● **Data for processing**:
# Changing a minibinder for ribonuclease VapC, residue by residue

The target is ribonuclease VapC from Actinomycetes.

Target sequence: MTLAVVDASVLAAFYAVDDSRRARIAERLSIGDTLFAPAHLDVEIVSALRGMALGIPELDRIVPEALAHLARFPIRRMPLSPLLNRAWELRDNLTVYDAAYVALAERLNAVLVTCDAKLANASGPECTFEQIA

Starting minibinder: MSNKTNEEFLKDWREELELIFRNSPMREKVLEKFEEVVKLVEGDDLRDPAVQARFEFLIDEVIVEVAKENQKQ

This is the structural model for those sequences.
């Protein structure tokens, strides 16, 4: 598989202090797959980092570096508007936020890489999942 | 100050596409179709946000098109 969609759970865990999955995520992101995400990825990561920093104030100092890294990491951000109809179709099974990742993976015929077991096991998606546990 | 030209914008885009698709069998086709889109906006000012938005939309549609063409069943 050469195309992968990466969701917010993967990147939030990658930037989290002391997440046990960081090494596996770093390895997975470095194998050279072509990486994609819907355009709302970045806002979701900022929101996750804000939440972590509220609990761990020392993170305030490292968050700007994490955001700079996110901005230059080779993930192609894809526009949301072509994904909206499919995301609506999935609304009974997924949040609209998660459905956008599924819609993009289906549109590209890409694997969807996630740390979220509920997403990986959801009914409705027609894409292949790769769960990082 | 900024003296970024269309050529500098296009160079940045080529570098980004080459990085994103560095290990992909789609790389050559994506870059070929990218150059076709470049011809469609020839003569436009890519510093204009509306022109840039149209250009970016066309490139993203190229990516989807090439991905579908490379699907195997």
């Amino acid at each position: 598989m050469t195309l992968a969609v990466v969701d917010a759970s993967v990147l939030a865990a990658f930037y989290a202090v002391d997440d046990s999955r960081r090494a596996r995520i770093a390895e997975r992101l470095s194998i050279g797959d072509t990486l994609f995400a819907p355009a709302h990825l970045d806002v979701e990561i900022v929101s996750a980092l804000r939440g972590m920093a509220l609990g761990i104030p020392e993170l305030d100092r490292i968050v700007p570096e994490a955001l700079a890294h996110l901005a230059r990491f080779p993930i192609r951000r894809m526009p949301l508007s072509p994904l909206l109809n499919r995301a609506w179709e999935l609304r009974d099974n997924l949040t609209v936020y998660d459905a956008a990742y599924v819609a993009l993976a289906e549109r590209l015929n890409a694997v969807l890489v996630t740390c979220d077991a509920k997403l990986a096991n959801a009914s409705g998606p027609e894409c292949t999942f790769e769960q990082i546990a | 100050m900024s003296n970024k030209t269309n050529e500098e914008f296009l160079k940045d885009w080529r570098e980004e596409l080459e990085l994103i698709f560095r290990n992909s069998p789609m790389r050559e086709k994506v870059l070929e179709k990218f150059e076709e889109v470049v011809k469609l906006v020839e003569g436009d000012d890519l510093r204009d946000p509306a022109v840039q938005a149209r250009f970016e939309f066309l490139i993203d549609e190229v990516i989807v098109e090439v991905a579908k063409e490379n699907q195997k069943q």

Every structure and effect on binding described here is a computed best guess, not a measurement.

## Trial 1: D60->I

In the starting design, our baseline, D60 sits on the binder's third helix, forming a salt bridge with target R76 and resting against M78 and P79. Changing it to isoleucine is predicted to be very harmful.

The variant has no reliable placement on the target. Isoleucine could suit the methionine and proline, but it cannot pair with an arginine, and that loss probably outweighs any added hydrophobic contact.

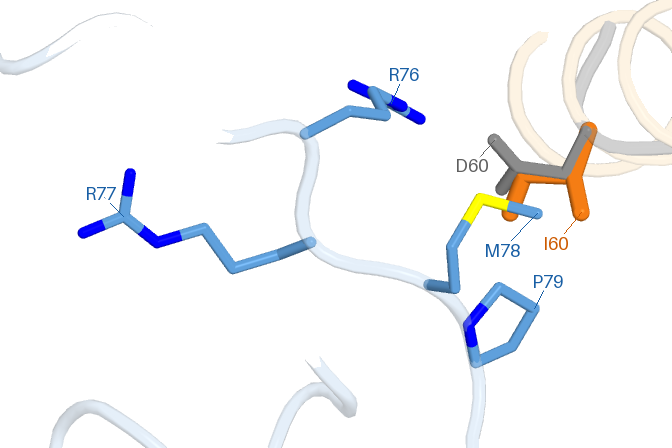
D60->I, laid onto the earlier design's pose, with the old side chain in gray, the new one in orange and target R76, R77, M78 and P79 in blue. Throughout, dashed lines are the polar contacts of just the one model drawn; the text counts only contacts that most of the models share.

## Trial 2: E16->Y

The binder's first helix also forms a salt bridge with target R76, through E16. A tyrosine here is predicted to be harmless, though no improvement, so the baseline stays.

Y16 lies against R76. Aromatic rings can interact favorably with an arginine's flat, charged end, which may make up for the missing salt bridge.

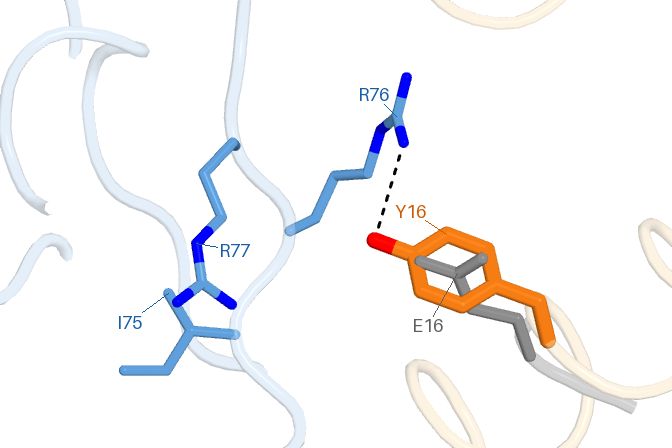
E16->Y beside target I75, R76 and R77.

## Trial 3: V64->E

● **What this task involves**: Reprint the data verbatim, pictures excluded.

● **Response to the task**:
# Changing a minibinder for ribonuclease VapC, residue by residue

The target is ribonuclease VapC from Actinomycetes.

Target sequence: MTLAVVDASVLAAFYAVDDSRRARIAERLSIGDTLFAPAHLDVEIVSALRGMALGIPELDRIVPEALAHLARFPIRRMPLSPLLNRAWELRDNLTVYDAAYVALAERLNAVLVTCDAKLANASGPECTFEQIA

Starting minibinder: MSNKTNEEFLKDWREELELIFRNSPMREKVLEKFEEVVKLVEGDDLRDPAVQARFEFLIDEVIVEVAKENQKQ

This is the structural model for those sequences.
């Protein structure tokens, strides 16, 4: 598989202090797959980092570096508007936020890489999942 | 100050596409179709946000098109 969609759970865990999955995520992101995400990825990561920093104030100092890294990491951000109809179709099974990742993976015929077991096991998606546990 | 030209914008885009698709069998086709889109906006000012938005939309549609063409069943 050469195309992968990466969701917010993967990147939030990658930037989290002391997440046990960081090494596996770093390895997975470095194998050279072509990486994609819907355009709302970045806002979701900022929101996750804000939440972590509220609990761990020392993170305030490292968050700007994490955001700079996110901005230059080779993930192609894809526009949301072509994904909206499919995301609506999935609304009974997924949040609209998660459905956008599924819609993009289906549109590209890409694997969807996630740390979220509920997403990986959801009914409705027609894409292949790769769960990082 | 900024003296970024269309050529500098296009160079940045080529570098980004080459990085994103560095290990992909789609790389050559994506870059070929990218150059076709470049011809469609020839003569436009890519510093204009509306022109840039149209250009970016066309490139993203190229990516989807090439991905579908490379699907195997």
């Amino acid at each position: 598989m050469t195309l992968a969609v990466v969701d917010a759970s993967v990147l939030a865990a990658f930037y989290a202090v002391d997440d046990s999955r960081r090494a596996r995520i770093a390895e997975r992101l470095s194998i050279g797959d072509t990486l994609f995400a819907p355009a709302h990825l970045d806002v979701e990561i900022v929101s996750a980092l804000r939440g972590m920093a509220l609990g761990i104030p020392e993170l305030d100092r490292i968050v700007p570096e994490a955001l700079a890294h996110l901005a230059r990491f080779p993930i192609r951000r894809m526009p949301l508007s072509p994904l909206l109809n499919r995301a609506w179709e999935l609304r009974d099974n997924l949040t609209v936020y998660d459905a956008a990742y599924v819609a993009l993976a289906e549109r590209l015929n890409a694997v969807l890489v996630t740390c979220d077991a509920k997403l990986a096991n959801a009914s409705g998606p027609e894409c292949t999942f790769e769960q990082i546990a | 100050m900024s003296n970024k030209t269309n050529e500098e914008f296009l160079k940045d885009w080529r570098e980004e596409l080459e990085l994103i698709f560095r290990n992909s069998p789609m790389r050559e086709k994506v870059l070929e179709k990218f150059e076709e889109v470049v011809k469609l906006v020839e003569g436009d000012d890519l510093r204009d946000p509306a022109v840039q938005a149209r250009f970016e939309f066309l490139i993203d549609e190229v990516i989807v098109e090439v991905a579908k063409e490379n699907q195997k069943q």

Every structure and effect on binding described here is a computed best guess, not a measurement.

## Trial 1: D60->I

In the starting design, our baseline, D60 sits on the binder's third helix, forming a salt bridge with target R76 and resting against M78 and P79. Changing it to isoleucine is predicted to be very harmful.

The variant has no reliable placement on the target. Isoleucine could suit the methionine and proline, but it cannot pair with an arginine, and that loss probably outweighs any added hydrophobic contact.

D60->I, laid onto the earlier design's pose, with the old side chain in gray, the new one in orange and target R76, R77, M78 and P79 in blue. Throughout, dashed lines are the polar contacts of just the one model drawn; the text counts only contacts that most of the models share.

## Trial 2: E16->Y

The binder's first helix also forms a salt bridge with target R76, through E16. A tyrosine here is predicted to be harmless, though no improvement, so the baseline stays.

Y16 lies against R76. Aromatic rings can interact favorably with an arginine's flat, charged end, which may make up for the missing salt bridge.

E16->Y beside target I75, R76 and R77.

## Trial 3: V64->E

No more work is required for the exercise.